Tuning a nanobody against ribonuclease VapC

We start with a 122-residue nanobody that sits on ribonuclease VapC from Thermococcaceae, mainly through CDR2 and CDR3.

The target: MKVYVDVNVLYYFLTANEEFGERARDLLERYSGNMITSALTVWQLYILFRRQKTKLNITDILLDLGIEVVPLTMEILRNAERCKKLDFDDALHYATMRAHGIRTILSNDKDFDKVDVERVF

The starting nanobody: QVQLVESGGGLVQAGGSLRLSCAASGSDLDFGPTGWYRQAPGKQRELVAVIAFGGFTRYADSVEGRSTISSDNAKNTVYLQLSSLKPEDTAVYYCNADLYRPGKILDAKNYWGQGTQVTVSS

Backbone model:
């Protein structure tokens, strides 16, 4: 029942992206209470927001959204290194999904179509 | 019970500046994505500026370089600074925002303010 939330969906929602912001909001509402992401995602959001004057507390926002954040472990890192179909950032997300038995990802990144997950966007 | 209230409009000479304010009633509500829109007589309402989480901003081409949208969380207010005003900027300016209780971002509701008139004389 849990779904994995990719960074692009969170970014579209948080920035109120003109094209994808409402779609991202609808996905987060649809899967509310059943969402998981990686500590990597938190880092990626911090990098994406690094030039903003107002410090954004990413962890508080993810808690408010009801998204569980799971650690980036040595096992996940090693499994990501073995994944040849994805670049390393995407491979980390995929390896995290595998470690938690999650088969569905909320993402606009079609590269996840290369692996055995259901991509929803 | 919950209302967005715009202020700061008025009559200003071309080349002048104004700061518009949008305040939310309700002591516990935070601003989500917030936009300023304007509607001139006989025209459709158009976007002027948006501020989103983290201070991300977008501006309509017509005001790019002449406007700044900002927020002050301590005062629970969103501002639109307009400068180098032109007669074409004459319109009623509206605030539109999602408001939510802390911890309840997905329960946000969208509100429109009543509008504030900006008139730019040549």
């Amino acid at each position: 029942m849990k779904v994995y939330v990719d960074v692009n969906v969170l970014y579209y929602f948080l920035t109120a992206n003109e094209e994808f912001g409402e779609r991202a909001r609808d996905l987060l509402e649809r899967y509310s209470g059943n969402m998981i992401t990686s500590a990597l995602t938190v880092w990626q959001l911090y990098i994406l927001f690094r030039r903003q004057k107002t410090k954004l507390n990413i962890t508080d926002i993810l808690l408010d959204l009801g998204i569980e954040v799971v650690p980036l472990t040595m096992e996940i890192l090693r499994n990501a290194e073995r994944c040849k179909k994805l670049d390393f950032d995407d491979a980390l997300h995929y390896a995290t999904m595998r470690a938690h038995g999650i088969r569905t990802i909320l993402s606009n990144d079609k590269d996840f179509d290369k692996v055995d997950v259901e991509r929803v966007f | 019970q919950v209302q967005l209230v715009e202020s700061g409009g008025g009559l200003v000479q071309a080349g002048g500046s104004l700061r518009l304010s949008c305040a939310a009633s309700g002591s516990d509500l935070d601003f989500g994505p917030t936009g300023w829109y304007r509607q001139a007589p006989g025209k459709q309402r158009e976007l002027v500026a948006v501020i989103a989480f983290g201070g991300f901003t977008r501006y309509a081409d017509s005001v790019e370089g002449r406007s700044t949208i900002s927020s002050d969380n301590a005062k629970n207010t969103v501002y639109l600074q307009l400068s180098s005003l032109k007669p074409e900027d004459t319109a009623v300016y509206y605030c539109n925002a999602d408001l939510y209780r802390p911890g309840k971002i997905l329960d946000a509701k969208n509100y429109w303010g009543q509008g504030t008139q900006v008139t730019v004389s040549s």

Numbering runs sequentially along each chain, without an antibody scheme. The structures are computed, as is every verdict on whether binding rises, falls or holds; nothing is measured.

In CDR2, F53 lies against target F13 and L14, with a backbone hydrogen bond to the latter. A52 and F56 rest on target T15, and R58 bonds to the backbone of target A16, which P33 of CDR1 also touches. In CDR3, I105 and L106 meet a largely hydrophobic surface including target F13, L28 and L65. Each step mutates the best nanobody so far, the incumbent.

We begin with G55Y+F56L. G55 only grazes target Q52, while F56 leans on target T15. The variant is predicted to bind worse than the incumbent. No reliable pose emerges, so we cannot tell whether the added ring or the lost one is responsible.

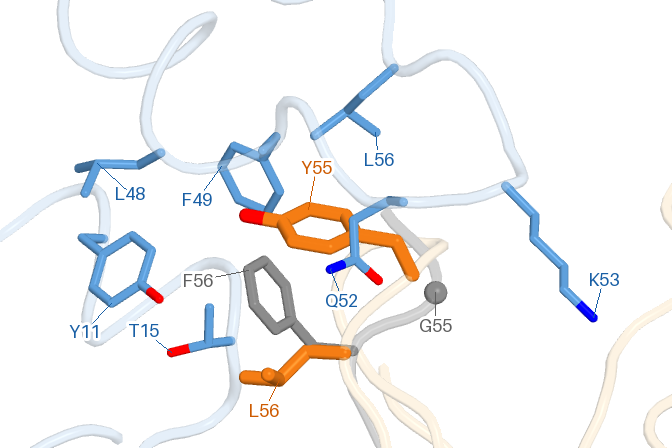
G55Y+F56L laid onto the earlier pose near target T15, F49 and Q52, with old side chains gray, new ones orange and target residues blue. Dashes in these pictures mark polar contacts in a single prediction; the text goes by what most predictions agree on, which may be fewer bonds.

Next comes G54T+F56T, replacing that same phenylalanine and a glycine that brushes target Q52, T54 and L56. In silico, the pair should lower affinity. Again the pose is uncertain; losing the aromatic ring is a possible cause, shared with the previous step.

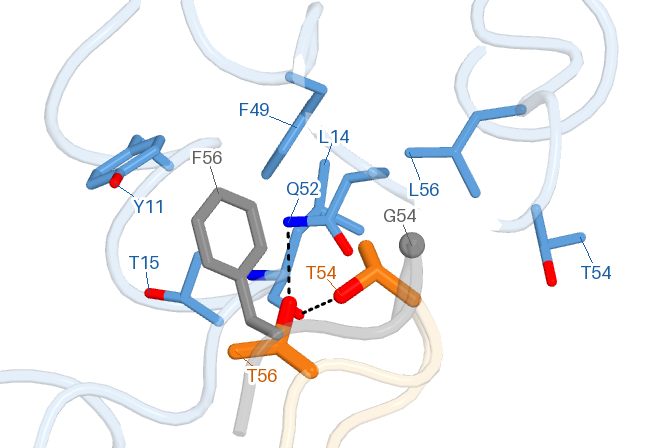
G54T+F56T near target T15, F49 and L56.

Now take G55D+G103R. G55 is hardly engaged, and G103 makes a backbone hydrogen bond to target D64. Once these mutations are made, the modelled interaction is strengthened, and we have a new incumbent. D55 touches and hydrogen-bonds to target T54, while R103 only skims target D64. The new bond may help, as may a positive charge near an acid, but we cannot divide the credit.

### What you need to do
An exact copy of every line above is needed, without the images.

### Expected answer
Tuning a nanobody against ribonuclease VapC

We start with a 122-residue nanobody that sits on ribonuclease VapC from Thermococcaceae, mainly through CDR2 and CDR3.

The target: MKVYVDVNVLYYFLTANEEFGERARDLLERYSGNMITSALTVWQLYILFRRQKTKLNITDILLDLGIEVVPLTMEILRNAERCKKLDFDDALHYATMRAHGIRTILSNDKDFDKVDVERVF

The starting nanobody: QVQLVESGGGLVQAGGSLRLSCAASGSDLDFGPTGWYRQAPGKQRELVAVIAFGGFTRYADSVEGRSTISSDNAKNTVYLQLSSLKPEDTAVYYCNADLYRPGKILDAKNYWGQGTQVTVSS

Backbone model:
């Protein structure tokens, strides 16, 4: 029942992206209470927001959204290194999904179509 | 019970500046994505500026370089600074925002303010 939330969906929602912001909001509402992401995602959001004057507390926002954040472990890192179909950032997300038995990802990144997950966007 | 209230409009000479304010009633509500829109007589309402989480901003081409949208969380207010005003900027300016209780971002509701008139004389 849990779904994995990719960074692009969170970014579209948080920035109120003109094209994808409402779609991202609808996905987060649809899967509310059943969402998981990686500590990597938190880092990626911090990098994406690094030039903003107002410090954004990413962890508080993810808690408010009801998204569980799971650690980036040595096992996940090693499994990501073995994944040849994805670049390393995407491979980390995929390896995290595998470690938690999650088969569905909320993402606009079609590269996840290369692996055995259901991509929803 | 919950209302967005715009202020700061008025009559200003071309080349002048104004700061518009949008305040939310309700002591516990935070601003989500917030936009300023304007509607001139006989025209459709158009976007002027948006501020989103983290201070991300977008501006309509017509005001790019002449406007700044900002927020002050301590005062629970969103501002639109307009400068180098032109007669074409004459319109009623509206605030539109999602408001939510802390911890309840997905329960946000969208509100429109009543509008504030900006008139730019040549």
């Amino acid at each position: 029942m849990k779904v994995y939330v990719d960074v692009n969906v969170l970014y579209y929602f948080l920035t109120a992206n003109e094209e994808f912001g409402e779609r991202a909001r609808d996905l987060l509402e649809r899967y509310s209470g059943n969402m998981i992401t990686s500590a990597l995602t938190v880092w990626q959001l911090y990098i994406l927001f690094r030039r903003q004057k107002t410090k954004l507390n990413i962890t508080d926002i993810l808690l408010d959204l009801g998204i569980e954040v799971v650690p980036l472990t040595m096992e996940i890192l090693r499994n990501a290194e073995r994944c040849k179909k994805l670049d390393f950032d995407d491979a980390l997300h995929y390896a995290t999904m595998r470690a938690h038995g999650i088969r569905t990802i909320l993402s606009n990144d079609k590269d996840f179509d290369k692996v055995d997950v259901e991509r929803v966007f | 019970q919950v209302q967005l209230v715009e202020s700061g409009g008025g009559l200003v000479q071309a080349g002048g500046s104004l700061r518009l304010s949008c305040a939310a009633s309700g002591s516990d509500l935070d601003f989500g994505p917030t936009g300023w829109y304007r509607q001139a007589p006989g025209k459709q309402r158009e976007l002027v500026a948006v501020i989103a989480f983290g201070g991300f901003t977008r501006y309509a081409d017509s005001v790019e370089g002449r406007s700044t949208i900002s927020s002050d969380n301590a005062k629970n207010t969103v501002y639109l600074q307009l400068s180098s005003l032109k007669p074409e900027d004459t319109a009623v300016y509206y605030c539109n925002a999602d408001l939510y209780r802390p911890g309840k971002i997905l329960d946000a509701k969208n509100y429109w303010g009543q509008g504030t008139q900006v008139t730019v004389s040549s």

Numbering runs sequentially along each chain, without an antibody scheme. The structures are computed, as is every verdict on whether binding rises, falls or holds; nothing is measured.

In CDR2, F53 lies against target F13 and L14, with a backbone hydrogen bond to the latter. A52 and F56 rest on target T15, and R58 bonds to the backbone of target A16, which P33 of CDR1 also touches. In CDR3, I105 and L106 meet a largely hydrophobic surface including target F13, L28 and L65. Each step mutates the best nanobody so far, the incumbent.

We begin with G55Y+F56L. G55 only grazes target Q52, while F56 leans on target T15. The variant is predicted to bind worse than the incumbent. No reliable pose emerges, so we cannot tell whether the added ring or the lost one is responsible.

G55Y+F56L laid onto the earlier pose near target T15, F49 and Q52, with old side chains gray, new ones orange and target residues blue. Dashes in these pictures mark polar contacts in a single prediction; the text goes by what most predictions agree on, which may be fewer bonds.

Next comes G54T+F56T, replacing that same phenylalanine and a glycine that brushes target Q52, T54 and L56. In silico, the pair should lower affinity. Again the pose is uncertain; losing the aromatic ring is a possible cause, shared with the previous step.

G54T+F56T near target T15, F49 and L56.

Now take G55D+G103R. G55 is hardly engaged, and G103 makes a backbone hydrogen bond to target D64. Once these mutations are made, the modelled interaction is strengthened, and we have a new incumbent. D55 touches and hydrogen-bonds to target T54, while R103 only skims target D64. The new bond may help, as may a positive charge near an acid, but we cannot divide the credit.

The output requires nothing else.